Transport Engineering 3: Urban Streets and Highways ENG3086

  • Academic Session: 2023-24
  • School: School of Engineering
  • Credits: 10
  • Level: Level 3 (SCQF level 9)
  • Typically Offered: Semester 1
  • Available to Visiting Students: Yes

Short Description

This course aims to give students their first taste of the complex issues in transport engineering by:

■ Introducing students to the complex interactions of people on the street scape and how poor design increases conflict and leads to people being excluded from the urban environment (particularly those with disabilities).

■ Showing how improvement to current engineering practice can significantly enhance the sustainability of transport construction processes and the subsequent ways people use that infrastructure.

■ Showing how compaction is done for earthwork design and how to reduce the carbon footprint of earthwork construction.

■ Showing how an inclusive transportation system can help improve people's mental and physical health and reduce the greenhouse gas emissions.

Timetable

Two one-hour lectures per week and 4-6 tutorials in total.

Requirements of Entry

Mandatory Entry Requirements

None

Recommended Entry Requirements

None

Excluded Courses

None

Co-requisites

None

Assessment

35% Street design project, ILOs 1-3. A piece of work the student will build up over the semester as they learn new skills and knowledge each week. Formative peer review workshop session at the half way point.

 

10% Practical Skills Assessment: Pavement Design and Earthworks, ILOs 6, 7. Assessment coursework to assess how well the students have learned the practical methods developed in the pavement design and earthworks section of the course

 

55% Exam ILOs, 1-9. Exam to test the knowledge of students relating to all ILOs in the course and to test their ability to follow the prescriptive design processes developed in the course.

Main Assessment In: December

Are reassessment opportunities available for all summative assessments?
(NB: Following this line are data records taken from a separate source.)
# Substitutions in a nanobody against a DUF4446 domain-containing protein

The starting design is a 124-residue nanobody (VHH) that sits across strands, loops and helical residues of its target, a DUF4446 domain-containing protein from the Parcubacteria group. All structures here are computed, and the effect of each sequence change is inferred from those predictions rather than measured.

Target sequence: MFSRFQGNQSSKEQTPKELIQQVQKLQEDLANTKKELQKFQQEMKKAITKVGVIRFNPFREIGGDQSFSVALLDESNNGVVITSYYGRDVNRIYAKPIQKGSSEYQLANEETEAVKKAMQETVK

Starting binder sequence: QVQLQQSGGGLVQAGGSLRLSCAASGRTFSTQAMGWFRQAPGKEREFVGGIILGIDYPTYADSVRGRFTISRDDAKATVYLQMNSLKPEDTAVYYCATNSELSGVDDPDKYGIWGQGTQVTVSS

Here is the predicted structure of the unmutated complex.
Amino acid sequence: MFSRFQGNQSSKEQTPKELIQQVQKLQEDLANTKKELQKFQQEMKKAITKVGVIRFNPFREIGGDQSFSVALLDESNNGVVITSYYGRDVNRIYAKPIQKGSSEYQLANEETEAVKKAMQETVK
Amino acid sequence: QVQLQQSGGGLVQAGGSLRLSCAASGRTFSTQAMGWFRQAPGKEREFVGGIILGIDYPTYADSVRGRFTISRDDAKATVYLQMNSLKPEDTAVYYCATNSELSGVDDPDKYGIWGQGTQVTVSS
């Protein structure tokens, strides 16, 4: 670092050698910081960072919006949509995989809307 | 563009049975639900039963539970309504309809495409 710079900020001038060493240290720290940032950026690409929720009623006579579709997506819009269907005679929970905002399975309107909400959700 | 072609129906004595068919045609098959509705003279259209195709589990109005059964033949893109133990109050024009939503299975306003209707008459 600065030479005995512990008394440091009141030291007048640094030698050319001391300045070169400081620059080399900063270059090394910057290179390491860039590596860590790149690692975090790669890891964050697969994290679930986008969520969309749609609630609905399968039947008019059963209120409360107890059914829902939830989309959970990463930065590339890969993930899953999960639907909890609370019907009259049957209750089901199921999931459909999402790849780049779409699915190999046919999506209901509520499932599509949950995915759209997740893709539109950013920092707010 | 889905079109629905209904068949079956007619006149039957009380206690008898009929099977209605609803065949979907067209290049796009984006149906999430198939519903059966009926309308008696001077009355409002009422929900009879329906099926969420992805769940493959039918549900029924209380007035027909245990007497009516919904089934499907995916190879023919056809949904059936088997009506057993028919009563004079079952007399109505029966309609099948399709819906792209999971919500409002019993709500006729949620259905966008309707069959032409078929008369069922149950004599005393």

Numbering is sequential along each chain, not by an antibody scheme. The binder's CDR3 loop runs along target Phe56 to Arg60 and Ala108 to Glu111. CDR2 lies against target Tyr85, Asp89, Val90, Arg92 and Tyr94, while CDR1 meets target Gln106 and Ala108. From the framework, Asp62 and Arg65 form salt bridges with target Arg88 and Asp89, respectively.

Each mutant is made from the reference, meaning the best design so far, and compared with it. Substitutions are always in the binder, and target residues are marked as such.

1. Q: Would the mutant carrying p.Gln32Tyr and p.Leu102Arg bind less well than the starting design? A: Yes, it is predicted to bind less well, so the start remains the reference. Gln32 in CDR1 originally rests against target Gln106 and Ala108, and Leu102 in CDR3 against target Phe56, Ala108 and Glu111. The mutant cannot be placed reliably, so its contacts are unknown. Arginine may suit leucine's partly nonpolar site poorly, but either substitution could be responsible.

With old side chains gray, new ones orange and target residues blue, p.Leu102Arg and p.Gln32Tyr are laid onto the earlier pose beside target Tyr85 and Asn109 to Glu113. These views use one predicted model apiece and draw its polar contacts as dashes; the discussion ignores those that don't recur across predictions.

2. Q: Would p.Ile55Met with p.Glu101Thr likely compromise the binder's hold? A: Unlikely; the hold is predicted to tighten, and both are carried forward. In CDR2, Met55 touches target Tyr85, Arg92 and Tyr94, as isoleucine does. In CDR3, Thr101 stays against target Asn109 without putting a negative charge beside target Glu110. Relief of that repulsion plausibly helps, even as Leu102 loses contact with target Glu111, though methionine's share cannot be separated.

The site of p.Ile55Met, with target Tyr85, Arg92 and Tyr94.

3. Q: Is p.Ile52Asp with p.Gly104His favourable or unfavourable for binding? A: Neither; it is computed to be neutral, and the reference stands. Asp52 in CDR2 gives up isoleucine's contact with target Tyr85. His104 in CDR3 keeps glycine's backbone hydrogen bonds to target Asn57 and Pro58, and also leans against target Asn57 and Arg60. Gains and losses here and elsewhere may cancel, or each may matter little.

No

Reassessments are normally available for all courses, except those which contribute to the Honours classification.  For non-Honours courses, students are offered reassessment in all or any of the components of assessment if the satisfactory (threshold) grade for the overall course is not achieved at the first attempt.  This is normally grade D3 for undergraduate students and grade C3 for postgraduate students.  Exceptionally it may not be possible to offer reassessment of some coursework items, in which case the mark achieved at the first attempt will be counted towards the final course grade.  Any such exceptions for this course are described below.

 

There will be no opportunity for reassessment in the assessment component on practical skills from the curve ranging exercise.  Reassessment will be possible in the other two components.

Course Aims

This course aims to give students their first taste of the complex issues in transport engineering by:

■ Introducing students to the complex interactions of people on the street scape and how poor design increases conflict and leads to people being excluded from the urban environment (particularly those with disabilities).
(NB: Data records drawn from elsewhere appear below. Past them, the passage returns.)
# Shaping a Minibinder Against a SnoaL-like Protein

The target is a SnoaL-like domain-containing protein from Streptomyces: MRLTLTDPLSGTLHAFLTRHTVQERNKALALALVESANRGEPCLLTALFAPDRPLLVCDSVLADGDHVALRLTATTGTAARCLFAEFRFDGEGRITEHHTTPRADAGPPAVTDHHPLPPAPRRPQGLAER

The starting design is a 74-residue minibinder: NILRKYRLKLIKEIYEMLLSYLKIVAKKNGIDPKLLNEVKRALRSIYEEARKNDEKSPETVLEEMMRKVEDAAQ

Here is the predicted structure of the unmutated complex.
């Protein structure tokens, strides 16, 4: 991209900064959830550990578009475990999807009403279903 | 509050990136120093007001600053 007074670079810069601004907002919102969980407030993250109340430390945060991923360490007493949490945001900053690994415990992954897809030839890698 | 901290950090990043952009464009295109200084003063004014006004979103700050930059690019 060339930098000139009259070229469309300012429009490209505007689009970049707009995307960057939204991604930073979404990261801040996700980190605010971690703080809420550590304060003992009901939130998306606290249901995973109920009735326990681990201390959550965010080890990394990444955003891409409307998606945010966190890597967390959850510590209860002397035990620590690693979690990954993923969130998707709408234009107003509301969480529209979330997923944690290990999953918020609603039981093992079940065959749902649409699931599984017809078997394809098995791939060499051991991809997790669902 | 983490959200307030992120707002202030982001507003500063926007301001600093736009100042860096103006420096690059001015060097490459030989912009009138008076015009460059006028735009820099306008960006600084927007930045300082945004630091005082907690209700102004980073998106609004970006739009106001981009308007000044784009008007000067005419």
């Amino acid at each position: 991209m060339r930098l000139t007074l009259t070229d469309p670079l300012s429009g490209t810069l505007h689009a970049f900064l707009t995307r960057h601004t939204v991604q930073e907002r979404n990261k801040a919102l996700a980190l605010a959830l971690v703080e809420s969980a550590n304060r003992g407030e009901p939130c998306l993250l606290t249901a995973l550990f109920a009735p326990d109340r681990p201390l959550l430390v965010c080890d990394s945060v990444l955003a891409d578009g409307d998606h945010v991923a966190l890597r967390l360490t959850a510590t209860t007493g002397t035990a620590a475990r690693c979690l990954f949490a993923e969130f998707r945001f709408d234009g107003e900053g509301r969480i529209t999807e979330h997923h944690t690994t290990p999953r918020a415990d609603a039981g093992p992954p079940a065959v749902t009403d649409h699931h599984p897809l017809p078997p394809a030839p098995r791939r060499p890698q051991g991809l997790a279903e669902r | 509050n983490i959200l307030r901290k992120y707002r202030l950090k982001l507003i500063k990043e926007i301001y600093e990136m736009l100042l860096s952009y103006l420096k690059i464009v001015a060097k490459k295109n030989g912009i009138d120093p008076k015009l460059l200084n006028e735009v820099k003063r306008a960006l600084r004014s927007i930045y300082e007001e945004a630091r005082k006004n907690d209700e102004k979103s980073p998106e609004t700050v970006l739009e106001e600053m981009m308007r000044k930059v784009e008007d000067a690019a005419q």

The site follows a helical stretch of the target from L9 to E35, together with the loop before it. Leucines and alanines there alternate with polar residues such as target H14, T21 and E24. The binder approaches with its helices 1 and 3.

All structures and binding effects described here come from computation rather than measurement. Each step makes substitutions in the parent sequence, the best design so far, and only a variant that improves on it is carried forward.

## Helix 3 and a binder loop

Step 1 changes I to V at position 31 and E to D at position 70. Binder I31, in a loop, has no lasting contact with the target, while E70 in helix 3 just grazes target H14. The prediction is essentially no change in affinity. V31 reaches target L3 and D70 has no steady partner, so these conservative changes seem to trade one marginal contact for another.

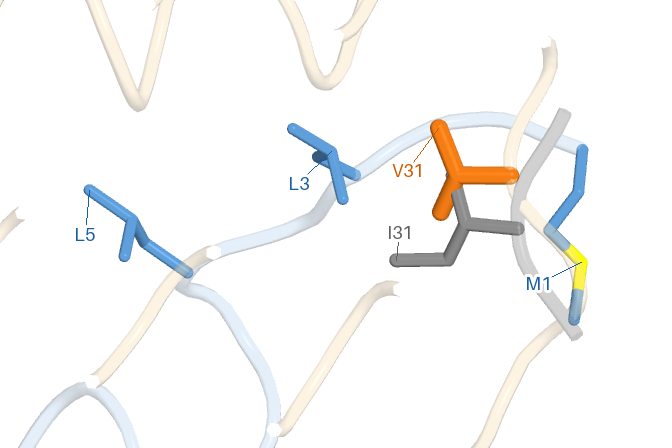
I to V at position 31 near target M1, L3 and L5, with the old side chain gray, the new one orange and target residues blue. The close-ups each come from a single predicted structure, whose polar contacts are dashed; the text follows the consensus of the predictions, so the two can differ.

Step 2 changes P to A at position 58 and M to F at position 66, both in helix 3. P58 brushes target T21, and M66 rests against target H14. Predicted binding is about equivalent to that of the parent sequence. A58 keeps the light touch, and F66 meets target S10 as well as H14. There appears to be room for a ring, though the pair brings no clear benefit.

■ Showing how improvement to current engineering practice can significantly enhance the sustainability of transport construction processes and the subsequent ways people use that infrastructure.
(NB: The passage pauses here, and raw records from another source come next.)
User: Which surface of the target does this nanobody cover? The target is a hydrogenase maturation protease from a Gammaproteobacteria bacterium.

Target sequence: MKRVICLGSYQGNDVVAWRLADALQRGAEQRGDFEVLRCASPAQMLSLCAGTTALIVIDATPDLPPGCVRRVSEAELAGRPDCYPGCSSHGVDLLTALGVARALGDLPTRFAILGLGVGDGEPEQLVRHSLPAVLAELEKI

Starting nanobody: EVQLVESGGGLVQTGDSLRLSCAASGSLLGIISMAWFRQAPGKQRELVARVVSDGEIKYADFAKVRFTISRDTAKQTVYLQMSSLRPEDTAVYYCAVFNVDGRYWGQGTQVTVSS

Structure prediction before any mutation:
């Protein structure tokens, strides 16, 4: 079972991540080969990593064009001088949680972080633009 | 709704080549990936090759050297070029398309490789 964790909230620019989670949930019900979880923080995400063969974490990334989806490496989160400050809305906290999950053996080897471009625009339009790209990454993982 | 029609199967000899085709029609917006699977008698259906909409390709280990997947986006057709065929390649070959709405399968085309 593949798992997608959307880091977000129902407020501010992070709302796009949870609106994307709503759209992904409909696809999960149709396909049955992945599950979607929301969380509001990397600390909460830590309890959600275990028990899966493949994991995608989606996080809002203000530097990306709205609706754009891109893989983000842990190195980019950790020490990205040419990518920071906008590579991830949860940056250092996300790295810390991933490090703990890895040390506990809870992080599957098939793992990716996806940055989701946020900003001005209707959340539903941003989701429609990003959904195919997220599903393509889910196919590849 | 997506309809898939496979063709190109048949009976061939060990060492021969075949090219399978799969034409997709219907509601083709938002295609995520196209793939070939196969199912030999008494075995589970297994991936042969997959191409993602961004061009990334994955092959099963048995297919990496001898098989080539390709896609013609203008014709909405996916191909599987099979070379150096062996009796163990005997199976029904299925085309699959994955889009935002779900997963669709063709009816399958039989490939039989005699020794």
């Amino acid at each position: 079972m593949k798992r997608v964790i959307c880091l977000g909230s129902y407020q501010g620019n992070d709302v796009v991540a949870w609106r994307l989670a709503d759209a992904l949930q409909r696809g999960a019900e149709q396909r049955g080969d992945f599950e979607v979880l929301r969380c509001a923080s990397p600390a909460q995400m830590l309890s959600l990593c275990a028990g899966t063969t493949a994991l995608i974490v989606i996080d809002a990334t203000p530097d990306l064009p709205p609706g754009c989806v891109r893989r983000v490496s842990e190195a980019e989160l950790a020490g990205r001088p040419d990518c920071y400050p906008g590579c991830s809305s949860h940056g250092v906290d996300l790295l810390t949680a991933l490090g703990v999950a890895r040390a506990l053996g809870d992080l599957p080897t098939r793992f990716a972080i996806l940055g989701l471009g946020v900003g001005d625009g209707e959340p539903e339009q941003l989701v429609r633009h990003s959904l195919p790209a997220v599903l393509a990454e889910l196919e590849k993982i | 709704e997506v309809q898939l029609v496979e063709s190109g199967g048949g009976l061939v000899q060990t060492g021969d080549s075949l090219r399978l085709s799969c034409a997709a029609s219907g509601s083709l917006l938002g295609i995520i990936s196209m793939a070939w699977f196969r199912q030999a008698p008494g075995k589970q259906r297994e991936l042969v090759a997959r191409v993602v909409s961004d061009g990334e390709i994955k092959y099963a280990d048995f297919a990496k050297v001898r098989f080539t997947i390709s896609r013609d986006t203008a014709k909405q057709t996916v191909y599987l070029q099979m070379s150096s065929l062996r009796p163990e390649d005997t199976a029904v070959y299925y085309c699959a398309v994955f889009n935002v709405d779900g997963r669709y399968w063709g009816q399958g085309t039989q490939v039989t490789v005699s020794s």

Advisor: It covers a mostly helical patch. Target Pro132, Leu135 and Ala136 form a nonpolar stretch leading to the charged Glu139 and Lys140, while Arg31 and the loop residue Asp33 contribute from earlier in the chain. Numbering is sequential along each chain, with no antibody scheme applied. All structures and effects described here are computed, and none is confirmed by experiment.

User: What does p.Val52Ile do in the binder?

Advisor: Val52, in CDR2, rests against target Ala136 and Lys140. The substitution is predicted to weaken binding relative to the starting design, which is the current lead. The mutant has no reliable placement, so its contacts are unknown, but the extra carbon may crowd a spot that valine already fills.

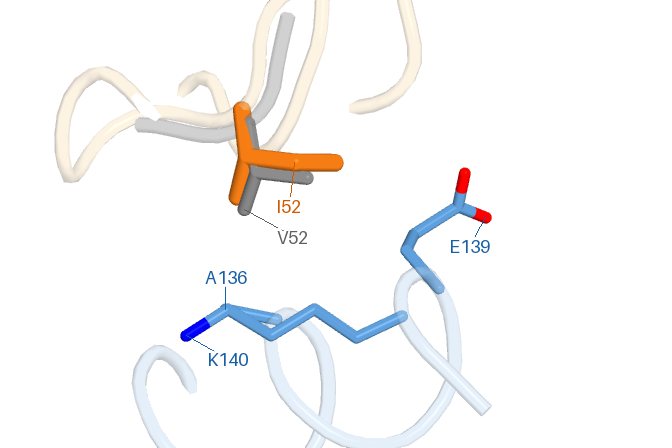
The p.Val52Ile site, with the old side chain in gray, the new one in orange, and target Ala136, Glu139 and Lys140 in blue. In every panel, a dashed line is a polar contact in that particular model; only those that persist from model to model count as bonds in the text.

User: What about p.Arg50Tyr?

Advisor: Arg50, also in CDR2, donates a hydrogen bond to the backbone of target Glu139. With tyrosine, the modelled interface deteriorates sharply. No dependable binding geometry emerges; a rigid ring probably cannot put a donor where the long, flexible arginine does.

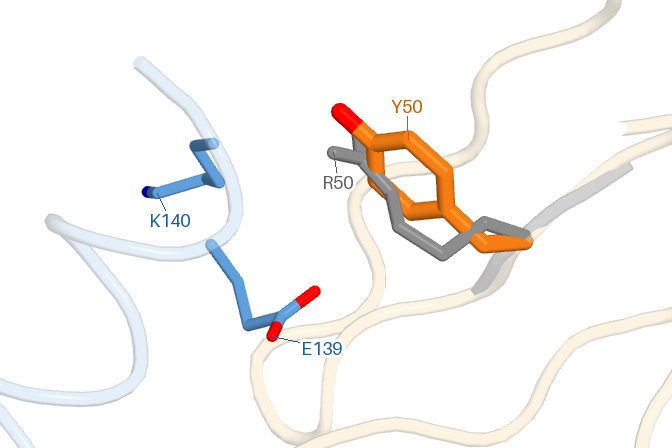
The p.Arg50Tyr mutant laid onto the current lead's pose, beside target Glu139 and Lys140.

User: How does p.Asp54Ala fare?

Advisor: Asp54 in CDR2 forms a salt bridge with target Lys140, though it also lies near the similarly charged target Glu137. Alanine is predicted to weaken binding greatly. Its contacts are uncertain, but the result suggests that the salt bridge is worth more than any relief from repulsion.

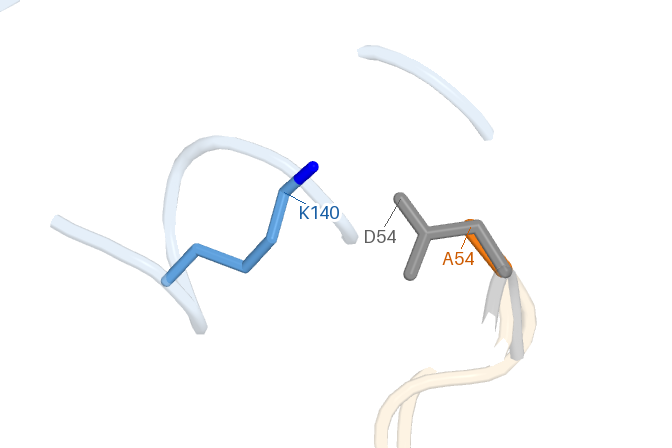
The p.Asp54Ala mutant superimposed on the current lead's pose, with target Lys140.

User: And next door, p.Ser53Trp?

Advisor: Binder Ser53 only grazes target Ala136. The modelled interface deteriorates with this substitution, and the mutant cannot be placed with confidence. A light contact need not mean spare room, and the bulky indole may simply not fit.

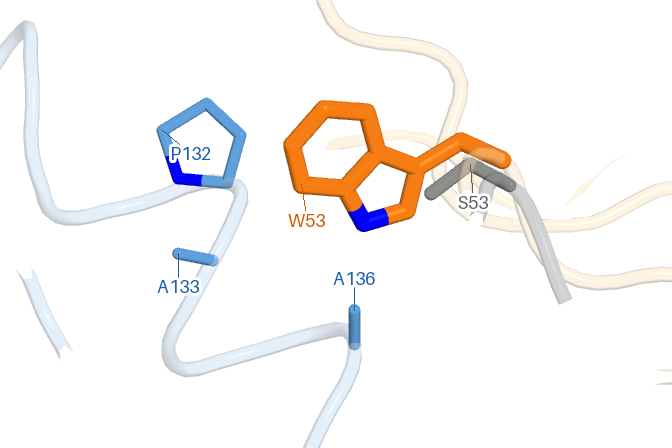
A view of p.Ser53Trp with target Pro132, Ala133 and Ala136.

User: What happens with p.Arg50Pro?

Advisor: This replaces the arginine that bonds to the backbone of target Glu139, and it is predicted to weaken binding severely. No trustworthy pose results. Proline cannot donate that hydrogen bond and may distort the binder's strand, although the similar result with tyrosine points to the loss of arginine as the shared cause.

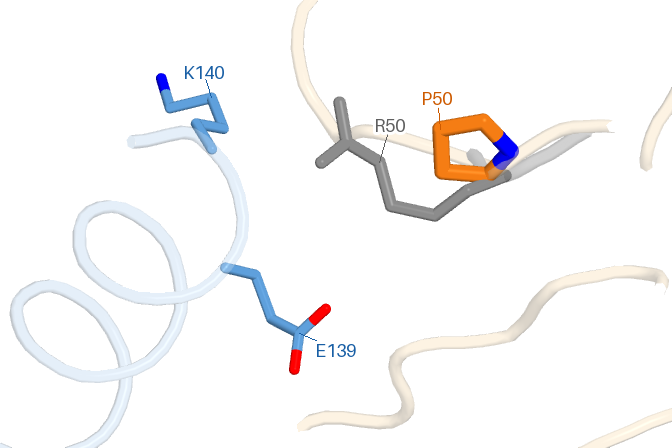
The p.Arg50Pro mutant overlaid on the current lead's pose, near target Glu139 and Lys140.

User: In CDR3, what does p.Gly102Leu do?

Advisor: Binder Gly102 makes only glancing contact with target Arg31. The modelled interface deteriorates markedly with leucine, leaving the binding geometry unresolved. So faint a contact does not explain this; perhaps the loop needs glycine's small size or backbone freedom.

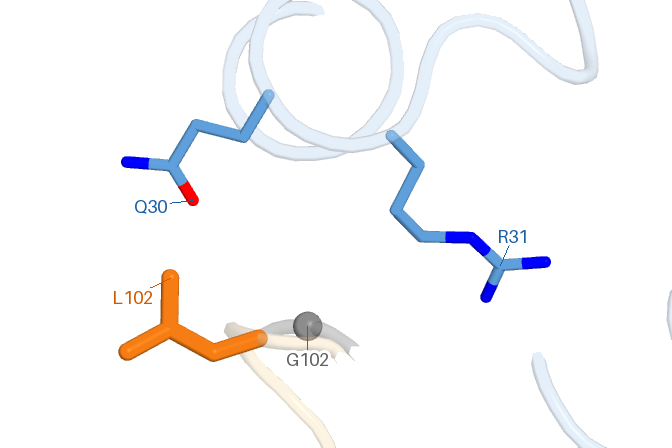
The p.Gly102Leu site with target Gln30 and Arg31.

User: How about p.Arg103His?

■ Showing how compaction is done for earthwork design and how to reduce the carbon footprint of earthwork construction.

■ Showing how an inclusive transportation system can help improve people's mental and physical health and reduce the greenhouse gas emissions.

Intended Learning Outcomes of Course

By the end of this course students will be able to:

■ appropriately apply the guidance from Design Manual for Roads and Bridges, Designing Streets or related local and national guidance;

■ describe the principles of designing for inclusive active travel;

■ describe how an inclusive transportation system can improve mental and physical health and reduce greenhouse emissions in our urban transportation;

■ create principles-based designs to re-allocated space for walking, cycling and wheeling in urban streets;

■ describe the properties of materials used in pavements and the tests used to measure these properties;

■ apply calculations on the geometric design of highways;

■ design the compaction scheme for an earthwork using up-to-date methodology;

■ describe the methods used to assess the condition of existing pavement;

■ construct a simple earthworks balance exercise and describe cost/environmental implications;

■ describe how to reduce the impact of earthwork construction on climate change.

Minimum Requirement for Award of Credits

Students must attend the degree examination and submit at least 75% by weight of the other components of the course's summative assessment.

 

Students must attend at least 90% of the timetabled tutorials and practical classes and should attend 75% of the lectures of the course.

 

Any student who misses an assessment or a significant number of classes because of illness or other good cause should report this by completing a MyCampus absence report.